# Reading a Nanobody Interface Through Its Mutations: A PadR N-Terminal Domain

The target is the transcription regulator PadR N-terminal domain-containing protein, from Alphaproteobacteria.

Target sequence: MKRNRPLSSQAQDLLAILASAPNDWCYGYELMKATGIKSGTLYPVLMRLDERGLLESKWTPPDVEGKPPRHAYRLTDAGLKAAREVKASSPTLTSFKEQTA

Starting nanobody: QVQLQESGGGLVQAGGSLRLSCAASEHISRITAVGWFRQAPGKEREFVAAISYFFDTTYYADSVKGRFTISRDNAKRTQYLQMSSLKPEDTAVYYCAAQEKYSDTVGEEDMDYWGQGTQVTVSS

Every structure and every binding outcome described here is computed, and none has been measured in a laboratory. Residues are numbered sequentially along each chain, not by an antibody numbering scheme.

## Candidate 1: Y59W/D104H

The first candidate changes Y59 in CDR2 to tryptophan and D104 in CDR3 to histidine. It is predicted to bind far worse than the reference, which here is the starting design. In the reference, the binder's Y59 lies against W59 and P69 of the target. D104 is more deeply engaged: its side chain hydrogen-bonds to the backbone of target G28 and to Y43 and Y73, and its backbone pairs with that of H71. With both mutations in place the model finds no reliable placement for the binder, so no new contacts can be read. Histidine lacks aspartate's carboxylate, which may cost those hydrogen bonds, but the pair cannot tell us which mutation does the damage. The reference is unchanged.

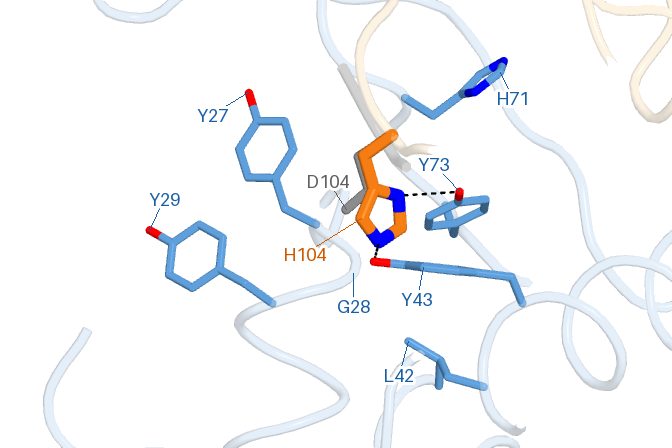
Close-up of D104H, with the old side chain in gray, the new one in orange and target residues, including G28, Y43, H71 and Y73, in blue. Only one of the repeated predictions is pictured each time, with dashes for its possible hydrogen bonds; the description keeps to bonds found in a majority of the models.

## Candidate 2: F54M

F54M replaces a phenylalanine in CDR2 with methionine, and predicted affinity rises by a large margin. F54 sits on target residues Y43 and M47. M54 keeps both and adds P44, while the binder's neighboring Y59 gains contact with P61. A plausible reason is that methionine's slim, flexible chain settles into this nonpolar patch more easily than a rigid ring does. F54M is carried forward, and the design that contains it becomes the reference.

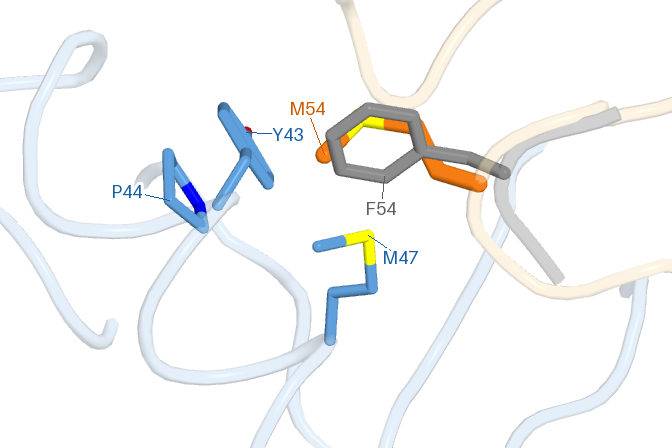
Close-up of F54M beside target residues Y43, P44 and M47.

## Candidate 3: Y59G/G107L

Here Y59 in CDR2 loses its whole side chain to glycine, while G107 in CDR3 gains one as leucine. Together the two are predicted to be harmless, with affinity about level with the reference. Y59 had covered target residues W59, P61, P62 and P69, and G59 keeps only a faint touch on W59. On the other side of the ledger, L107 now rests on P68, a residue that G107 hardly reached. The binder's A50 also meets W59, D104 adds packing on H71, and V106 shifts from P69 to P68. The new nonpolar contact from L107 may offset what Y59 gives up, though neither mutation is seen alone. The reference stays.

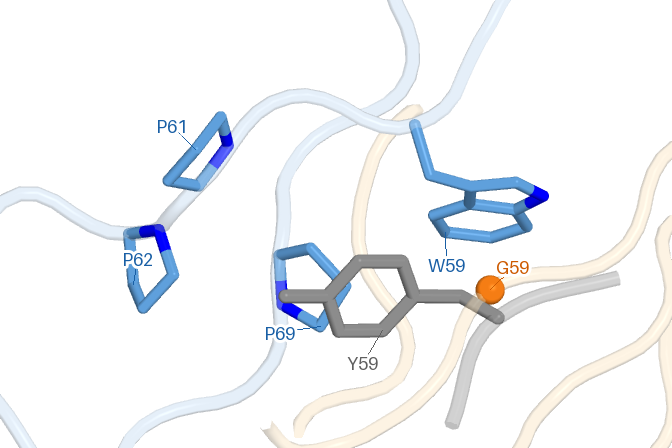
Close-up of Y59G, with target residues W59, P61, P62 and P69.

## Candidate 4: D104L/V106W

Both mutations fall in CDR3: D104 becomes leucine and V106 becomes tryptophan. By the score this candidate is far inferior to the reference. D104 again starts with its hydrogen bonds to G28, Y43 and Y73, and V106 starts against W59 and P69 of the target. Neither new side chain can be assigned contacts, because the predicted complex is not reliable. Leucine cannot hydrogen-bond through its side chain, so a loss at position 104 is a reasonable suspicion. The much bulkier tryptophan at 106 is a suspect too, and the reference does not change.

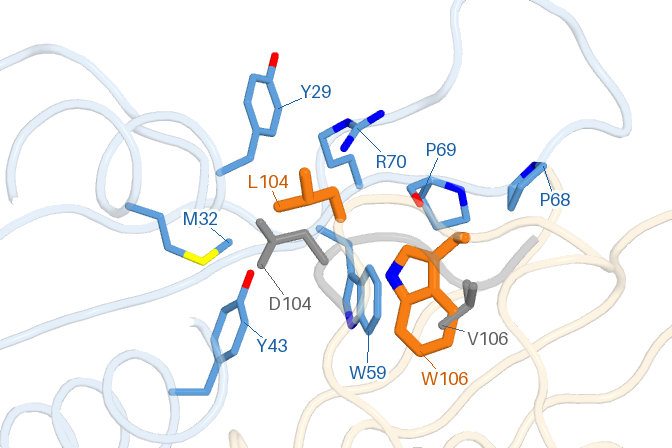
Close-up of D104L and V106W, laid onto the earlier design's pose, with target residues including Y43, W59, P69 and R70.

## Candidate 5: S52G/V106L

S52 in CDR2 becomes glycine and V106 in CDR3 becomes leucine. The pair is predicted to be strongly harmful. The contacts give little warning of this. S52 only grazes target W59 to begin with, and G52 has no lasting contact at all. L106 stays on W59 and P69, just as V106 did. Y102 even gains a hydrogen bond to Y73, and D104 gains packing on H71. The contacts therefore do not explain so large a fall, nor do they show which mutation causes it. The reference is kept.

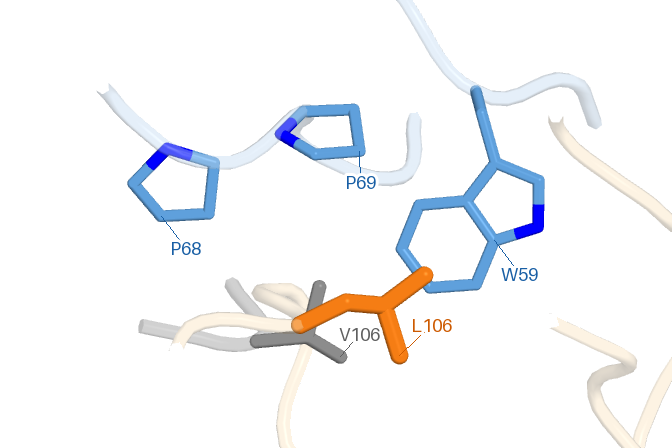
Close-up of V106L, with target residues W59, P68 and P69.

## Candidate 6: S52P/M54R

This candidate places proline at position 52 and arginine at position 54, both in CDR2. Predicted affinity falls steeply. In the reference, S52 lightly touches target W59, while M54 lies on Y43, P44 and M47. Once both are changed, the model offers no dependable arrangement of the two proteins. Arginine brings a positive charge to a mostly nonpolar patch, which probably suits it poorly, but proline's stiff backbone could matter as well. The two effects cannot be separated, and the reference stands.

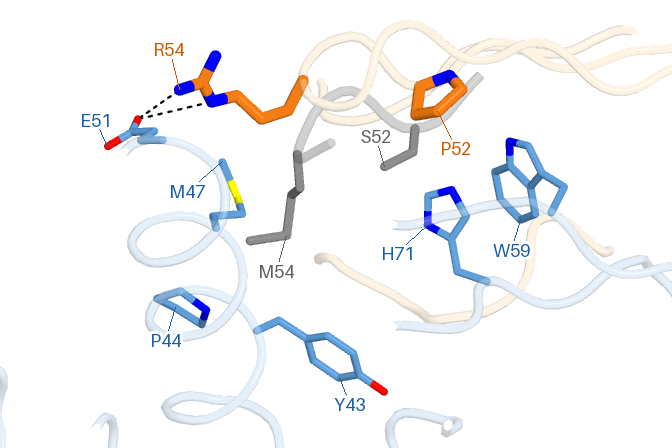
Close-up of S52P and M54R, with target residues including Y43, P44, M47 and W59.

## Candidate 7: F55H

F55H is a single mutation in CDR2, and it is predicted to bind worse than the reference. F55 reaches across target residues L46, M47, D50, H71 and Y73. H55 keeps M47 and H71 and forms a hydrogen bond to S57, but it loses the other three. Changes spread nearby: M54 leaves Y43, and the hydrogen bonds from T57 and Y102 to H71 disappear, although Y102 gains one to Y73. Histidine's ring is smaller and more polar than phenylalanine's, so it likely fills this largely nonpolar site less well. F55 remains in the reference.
# # # #
Line by line, transcribe the records exactly, omitting the images.

# Reading a Nanobody Interface Through Its Mutations: A PadR N-Terminal Domain

The target is the transcription regulator PadR N-terminal domain-containing protein, from Alphaproteobacteria.

Target sequence: MKRNRPLSSQAQDLLAILASAPNDWCYGYELMKATGIKSGTLYPVLMRLDERGLLESKWTPPDVEGKPPRHAYRLTDAGLKAAREVKASSPTLTSFKEQTA

Starting nanobody: QVQLQESGGGLVQAGGSLRLSCAASEHISRITAVGWFRQAPGKEREFVAAISYFFDTTYYADSVKGRFTISRDNAKRTQYLQMSSLKPEDTAVYYCAAQEKYSDTVGEEDMDYWGQGTQVTVSS

Every structure and every binding outcome described here is computed, and none has been measured in a laboratory. Residues are numbered sequentially along each chain, not by an antibody numbering scheme.

## Candidate 1: Y59W/D104H

The first candidate changes Y59 in CDR2 to tryptophan and D104 in CDR3 to histidine. It is predicted to bind far worse than the reference, which here is the starting design. In the reference, the binder's Y59 lies against W59 and P69 of the target. D104 is more deeply engaged: its side chain hydrogen-bonds to the backbone of target G28 and to Y43 and Y73, and its backbone pairs with that of H71. With both mutations in place the model finds no reliable placement for the binder, so no new contacts can be read. Histidine lacks aspartate's carboxylate, which may cost those hydrogen bonds, but the pair cannot tell us which mutation does the damage. The reference is unchanged.

Close-up of D104H, with the old side chain in gray, the new one in orange and target residues, including G28, Y43, H71 and Y73, in blue. Only one of the repeated predictions is pictured each time, with dashes for its possible hydrogen bonds; the description keeps to bonds found in a majority of the models.

## Candidate 2: F54M

F54M replaces a phenylalanine in CDR2 with methionine, and predicted affinity rises by a large margin. F54 sits on target residues Y43 and M47. M54 keeps both and adds P44, while the binder's neighboring Y59 gains contact with P61. A plausible reason is that methionine's slim, flexible chain settles into this nonpolar patch more easily than a rigid ring does. F54M is carried forward, and the design that contains it becomes the reference.

Close-up of F54M beside target residues Y43, P44 and M47.

## Candidate 3: Y59G/G107L

Here Y59 in CDR2 loses its whole side chain to glycine, while G107 in CDR3 gains one as leucine. Together the two are predicted to be harmless, with affinity about level with the reference. Y59 had covered target residues W59, P61, P62 and P69, and G59 keeps only a faint touch on W59. On the other side of the ledger, L107 now rests on P68, a residue that G107 hardly reached. The binder's A50 also meets W59, D104 adds packing on H71, and V106 shifts from P69 to P68. The new nonpolar contact from L107 may offset what Y59 gives up, though neither mutation is seen alone. The reference stays.

Close-up of Y59G, with target residues W59, P61, P62 and P69.

## Candidate 4: D104L/V106W

Both mutations fall in CDR3: D104 becomes leucine and V106 becomes tryptophan. By the score this candidate is far inferior to the reference. D104 again starts with its hydrogen bonds to G28, Y43 and Y73, and V106 starts against W59 and P69 of the target. Neither new side chain can be assigned contacts, because the predicted complex is not reliable. Leucine cannot hydrogen-bond through its side chain, so a loss at position 104 is a reasonable suspicion. The much bulkier tryptophan at 106 is a suspect too, and the reference does not change.

Close-up of D104L and V106W, laid onto the earlier design's pose, with target residues including Y43, W59, P69 and R70.

## Candidate 5: S52G/V106L

S52 in CDR2 becomes glycine and V106 in CDR3 becomes leucine. The pair is predicted to be strongly harmful. The contacts give little warning of this. S52 only grazes target W59 to begin with, and G52 has no lasting contact at all. L106 stays on W59 and P69, just as V106 did. Y102 even gains a hydrogen bond to Y73, and D104 gains packing on H71. The contacts therefore do not explain so large a fall, nor do they show which mutation causes it. The reference is kept.

Close-up of V106L, with target residues W59, P68 and P69.

## Candidate 6: S52P/M54R

This candidate places proline at position 52 and arginine at position 54, both in CDR2. Predicted affinity falls steeply. In the reference, S52 lightly touches target W59, while M54 lies on Y43, P44 and M47. Once both are changed, the model offers no dependable arrangement of the two proteins. Arginine brings a positive charge to a mostly nonpolar patch, which probably suits it poorly, but proline's stiff backbone could matter as well. The two effects cannot be separated, and the reference stands.

Close-up of S52P and M54R, with target residues including Y43, P44, M47 and W59.

## Candidate 7: F55H

F55H is a single mutation in CDR2, and it is predicted to bind worse than the reference. F55 reaches across target residues L46, M47, D50, H71 and Y73. H55 keeps M47 and H71 and forms a hydrogen bond to S57, but it loses the other three. Changes spread nearby: M54 leaves Y43, and the hydrogen bonds from T57 and Y102 to H71 disappear, although Y102 gains one to Y73. Histidine's ring is smaller and more polar than phenylalanine's, so it likely fills this largely nonpolar site less well. F55 remains in the reference.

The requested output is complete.